Lines to return, exactly: from the line with "G103->H on the" to the line with "I98->V trims a" in the entries below, both included.

Content starts

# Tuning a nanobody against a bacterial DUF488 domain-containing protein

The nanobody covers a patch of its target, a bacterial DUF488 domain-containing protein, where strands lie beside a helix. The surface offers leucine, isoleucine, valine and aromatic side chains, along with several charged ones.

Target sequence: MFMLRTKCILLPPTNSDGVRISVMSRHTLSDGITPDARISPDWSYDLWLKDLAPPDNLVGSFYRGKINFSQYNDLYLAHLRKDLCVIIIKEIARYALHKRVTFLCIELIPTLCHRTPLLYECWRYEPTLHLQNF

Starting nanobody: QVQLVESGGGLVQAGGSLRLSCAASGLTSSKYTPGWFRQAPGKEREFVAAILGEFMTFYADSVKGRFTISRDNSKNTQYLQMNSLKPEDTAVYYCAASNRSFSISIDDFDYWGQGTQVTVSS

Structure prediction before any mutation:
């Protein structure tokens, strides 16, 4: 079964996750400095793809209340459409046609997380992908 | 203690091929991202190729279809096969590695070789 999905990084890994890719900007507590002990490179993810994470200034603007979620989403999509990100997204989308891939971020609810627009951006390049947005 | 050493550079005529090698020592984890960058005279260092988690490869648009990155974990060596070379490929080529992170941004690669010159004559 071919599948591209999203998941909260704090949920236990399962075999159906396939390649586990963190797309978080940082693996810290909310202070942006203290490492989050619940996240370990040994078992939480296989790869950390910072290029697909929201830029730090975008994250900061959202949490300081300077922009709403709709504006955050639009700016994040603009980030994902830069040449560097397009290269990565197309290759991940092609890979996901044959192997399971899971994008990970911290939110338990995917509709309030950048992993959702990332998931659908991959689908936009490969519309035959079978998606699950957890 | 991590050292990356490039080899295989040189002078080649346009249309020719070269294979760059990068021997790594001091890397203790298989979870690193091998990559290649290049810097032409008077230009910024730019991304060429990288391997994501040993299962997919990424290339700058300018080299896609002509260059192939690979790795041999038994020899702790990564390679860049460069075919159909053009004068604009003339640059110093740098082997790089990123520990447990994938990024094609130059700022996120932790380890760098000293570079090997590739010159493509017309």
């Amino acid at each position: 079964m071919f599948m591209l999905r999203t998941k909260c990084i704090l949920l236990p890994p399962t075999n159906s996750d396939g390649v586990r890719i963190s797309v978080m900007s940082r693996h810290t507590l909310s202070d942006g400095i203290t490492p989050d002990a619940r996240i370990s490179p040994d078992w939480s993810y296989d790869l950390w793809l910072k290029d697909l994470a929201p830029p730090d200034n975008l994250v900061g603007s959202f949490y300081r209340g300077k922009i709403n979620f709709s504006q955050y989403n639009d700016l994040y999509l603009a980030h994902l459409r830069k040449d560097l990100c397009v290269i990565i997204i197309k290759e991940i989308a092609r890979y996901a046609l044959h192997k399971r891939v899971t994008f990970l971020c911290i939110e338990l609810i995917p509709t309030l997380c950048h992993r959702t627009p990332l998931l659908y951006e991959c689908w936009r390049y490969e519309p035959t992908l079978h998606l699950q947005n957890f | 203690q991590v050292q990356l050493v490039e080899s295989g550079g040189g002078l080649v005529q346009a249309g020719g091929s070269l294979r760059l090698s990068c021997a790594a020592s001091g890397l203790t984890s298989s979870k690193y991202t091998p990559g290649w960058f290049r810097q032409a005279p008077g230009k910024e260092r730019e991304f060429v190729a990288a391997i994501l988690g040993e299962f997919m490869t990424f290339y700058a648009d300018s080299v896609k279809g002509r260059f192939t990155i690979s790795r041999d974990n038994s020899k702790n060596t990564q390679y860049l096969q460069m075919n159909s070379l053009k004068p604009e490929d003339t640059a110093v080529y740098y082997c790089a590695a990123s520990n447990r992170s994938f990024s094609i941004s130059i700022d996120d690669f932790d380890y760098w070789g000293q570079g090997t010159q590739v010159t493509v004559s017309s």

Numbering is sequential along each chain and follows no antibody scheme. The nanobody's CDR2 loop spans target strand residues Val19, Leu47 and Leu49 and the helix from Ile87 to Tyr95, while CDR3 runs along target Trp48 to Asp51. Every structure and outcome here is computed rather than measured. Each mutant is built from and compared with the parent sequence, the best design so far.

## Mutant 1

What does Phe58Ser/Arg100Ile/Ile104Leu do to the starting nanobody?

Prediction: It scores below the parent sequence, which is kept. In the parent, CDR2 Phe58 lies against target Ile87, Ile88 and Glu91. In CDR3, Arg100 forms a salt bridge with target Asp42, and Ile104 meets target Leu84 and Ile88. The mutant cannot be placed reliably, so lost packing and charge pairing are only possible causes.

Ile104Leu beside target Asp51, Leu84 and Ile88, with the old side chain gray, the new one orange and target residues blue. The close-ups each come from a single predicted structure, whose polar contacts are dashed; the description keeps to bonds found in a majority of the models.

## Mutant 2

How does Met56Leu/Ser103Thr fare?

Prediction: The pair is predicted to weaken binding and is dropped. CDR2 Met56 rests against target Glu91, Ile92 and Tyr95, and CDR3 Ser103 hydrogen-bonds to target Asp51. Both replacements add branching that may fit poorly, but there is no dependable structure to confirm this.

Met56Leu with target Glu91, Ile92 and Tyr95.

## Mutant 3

Content ends
Content starts

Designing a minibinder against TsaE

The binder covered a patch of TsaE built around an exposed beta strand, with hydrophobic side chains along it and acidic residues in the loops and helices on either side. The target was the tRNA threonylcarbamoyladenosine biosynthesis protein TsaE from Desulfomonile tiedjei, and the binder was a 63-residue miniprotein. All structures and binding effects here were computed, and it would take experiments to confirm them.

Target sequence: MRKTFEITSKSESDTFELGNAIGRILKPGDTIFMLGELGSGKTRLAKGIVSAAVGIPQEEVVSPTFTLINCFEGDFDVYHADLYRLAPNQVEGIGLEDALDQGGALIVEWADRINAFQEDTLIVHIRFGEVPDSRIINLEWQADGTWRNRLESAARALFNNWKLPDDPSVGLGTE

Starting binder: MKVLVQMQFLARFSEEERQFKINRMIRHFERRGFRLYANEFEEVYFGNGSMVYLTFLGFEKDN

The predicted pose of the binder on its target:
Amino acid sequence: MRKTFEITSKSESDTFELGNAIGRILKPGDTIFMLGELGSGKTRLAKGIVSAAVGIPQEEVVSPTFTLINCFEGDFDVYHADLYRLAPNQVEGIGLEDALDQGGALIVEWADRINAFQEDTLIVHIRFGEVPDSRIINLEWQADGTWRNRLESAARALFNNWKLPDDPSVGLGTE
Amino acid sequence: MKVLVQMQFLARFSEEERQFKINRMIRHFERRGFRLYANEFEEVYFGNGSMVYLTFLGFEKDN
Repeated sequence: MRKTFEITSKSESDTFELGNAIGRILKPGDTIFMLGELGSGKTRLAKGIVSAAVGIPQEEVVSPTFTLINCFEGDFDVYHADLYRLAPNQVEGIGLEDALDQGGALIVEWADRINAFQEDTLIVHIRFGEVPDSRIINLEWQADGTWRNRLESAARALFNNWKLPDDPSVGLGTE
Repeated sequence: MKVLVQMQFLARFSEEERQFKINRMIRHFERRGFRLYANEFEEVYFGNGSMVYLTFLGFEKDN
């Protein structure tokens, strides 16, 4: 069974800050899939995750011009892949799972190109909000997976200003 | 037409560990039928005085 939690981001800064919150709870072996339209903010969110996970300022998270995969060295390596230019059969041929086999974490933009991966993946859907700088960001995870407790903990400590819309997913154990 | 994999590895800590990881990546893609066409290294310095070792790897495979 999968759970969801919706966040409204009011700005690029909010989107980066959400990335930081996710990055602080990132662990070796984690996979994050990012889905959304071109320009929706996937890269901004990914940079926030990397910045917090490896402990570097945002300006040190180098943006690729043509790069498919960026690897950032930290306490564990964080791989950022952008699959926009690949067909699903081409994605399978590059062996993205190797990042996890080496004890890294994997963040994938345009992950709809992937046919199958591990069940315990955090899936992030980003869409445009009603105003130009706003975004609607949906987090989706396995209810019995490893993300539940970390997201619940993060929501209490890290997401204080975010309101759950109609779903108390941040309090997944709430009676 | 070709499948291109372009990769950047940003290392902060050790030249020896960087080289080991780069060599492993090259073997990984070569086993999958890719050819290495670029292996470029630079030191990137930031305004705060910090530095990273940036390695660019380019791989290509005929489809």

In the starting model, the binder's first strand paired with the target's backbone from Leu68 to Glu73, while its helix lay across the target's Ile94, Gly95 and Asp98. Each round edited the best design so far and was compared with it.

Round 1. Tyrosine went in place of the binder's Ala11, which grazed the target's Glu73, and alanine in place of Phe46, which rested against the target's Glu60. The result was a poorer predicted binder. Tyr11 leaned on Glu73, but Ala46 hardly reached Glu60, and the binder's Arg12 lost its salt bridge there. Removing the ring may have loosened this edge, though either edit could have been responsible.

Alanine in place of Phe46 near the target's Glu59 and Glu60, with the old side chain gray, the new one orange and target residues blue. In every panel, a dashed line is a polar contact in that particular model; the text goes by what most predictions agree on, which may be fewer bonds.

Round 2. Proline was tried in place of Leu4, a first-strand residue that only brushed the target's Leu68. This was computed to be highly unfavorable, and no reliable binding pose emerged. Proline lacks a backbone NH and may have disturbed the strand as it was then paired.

Content ends
Content starts

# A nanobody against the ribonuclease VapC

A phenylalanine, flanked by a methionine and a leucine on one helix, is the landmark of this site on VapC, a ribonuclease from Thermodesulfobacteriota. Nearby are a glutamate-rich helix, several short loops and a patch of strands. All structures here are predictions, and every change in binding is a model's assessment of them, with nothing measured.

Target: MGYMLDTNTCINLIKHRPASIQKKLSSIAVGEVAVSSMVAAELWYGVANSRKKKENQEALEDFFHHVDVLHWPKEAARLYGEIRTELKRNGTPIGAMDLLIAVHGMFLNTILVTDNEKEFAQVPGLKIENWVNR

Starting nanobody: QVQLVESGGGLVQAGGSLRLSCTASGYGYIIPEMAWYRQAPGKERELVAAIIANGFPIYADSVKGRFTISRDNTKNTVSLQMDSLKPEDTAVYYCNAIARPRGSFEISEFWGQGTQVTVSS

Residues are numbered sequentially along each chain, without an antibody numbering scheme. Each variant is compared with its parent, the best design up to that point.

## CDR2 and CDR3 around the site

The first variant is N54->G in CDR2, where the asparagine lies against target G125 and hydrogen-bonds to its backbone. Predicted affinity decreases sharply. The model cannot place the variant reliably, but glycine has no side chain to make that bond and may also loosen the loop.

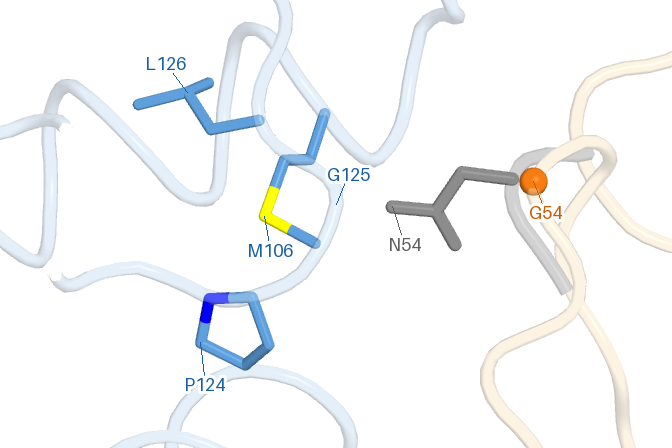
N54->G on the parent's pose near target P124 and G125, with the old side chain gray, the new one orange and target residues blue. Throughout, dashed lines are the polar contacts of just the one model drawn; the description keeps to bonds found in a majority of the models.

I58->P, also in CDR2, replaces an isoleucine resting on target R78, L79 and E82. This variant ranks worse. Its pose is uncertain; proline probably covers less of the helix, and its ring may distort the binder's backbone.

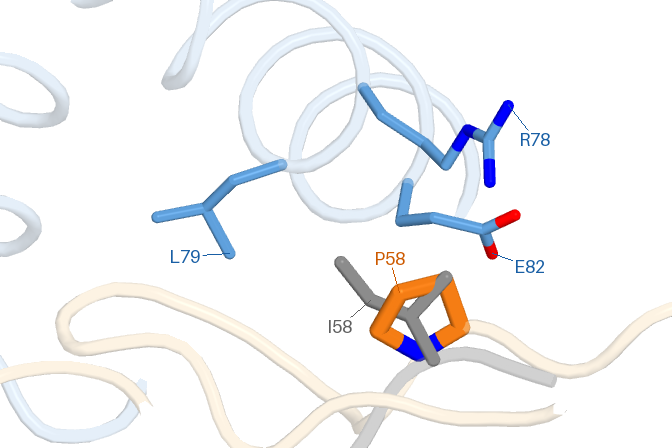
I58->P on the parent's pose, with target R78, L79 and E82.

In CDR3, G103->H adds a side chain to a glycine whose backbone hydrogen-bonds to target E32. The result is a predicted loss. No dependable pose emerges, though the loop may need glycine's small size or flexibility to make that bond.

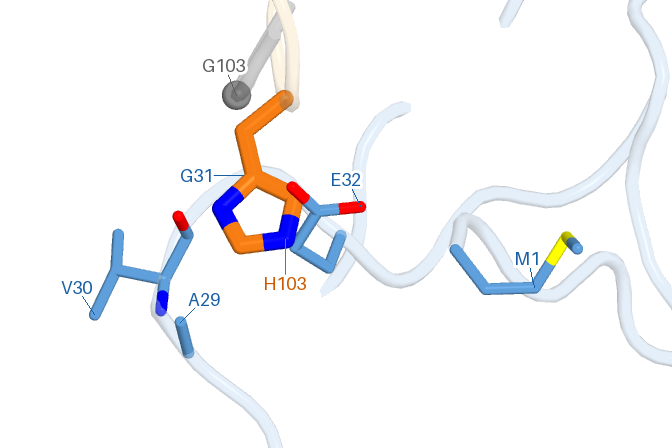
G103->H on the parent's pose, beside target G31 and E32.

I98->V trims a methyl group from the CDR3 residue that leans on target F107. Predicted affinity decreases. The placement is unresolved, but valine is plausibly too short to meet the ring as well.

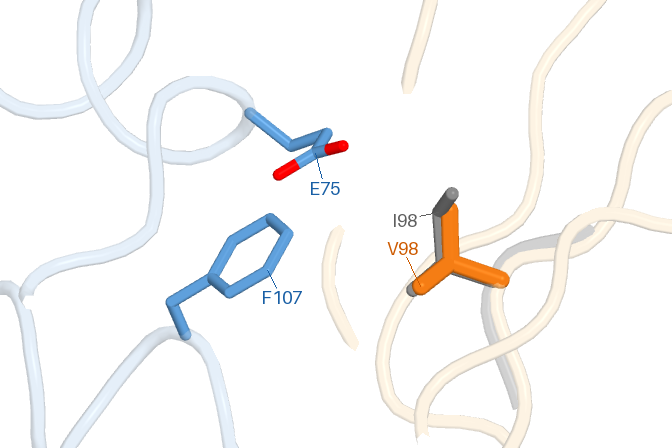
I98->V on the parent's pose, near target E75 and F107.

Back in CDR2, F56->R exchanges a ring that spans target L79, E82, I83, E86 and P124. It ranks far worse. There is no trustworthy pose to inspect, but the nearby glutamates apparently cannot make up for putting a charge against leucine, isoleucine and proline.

Content ends

- [Answer space]:
G103->H on the parent's pose, beside target G31 and E32.

I98->V trims a methyl group from the CDR3 residue that leans on target F107. Predicted affinity decreases. The placement is unresolved, but valine is plausibly too short to meet the ring as well.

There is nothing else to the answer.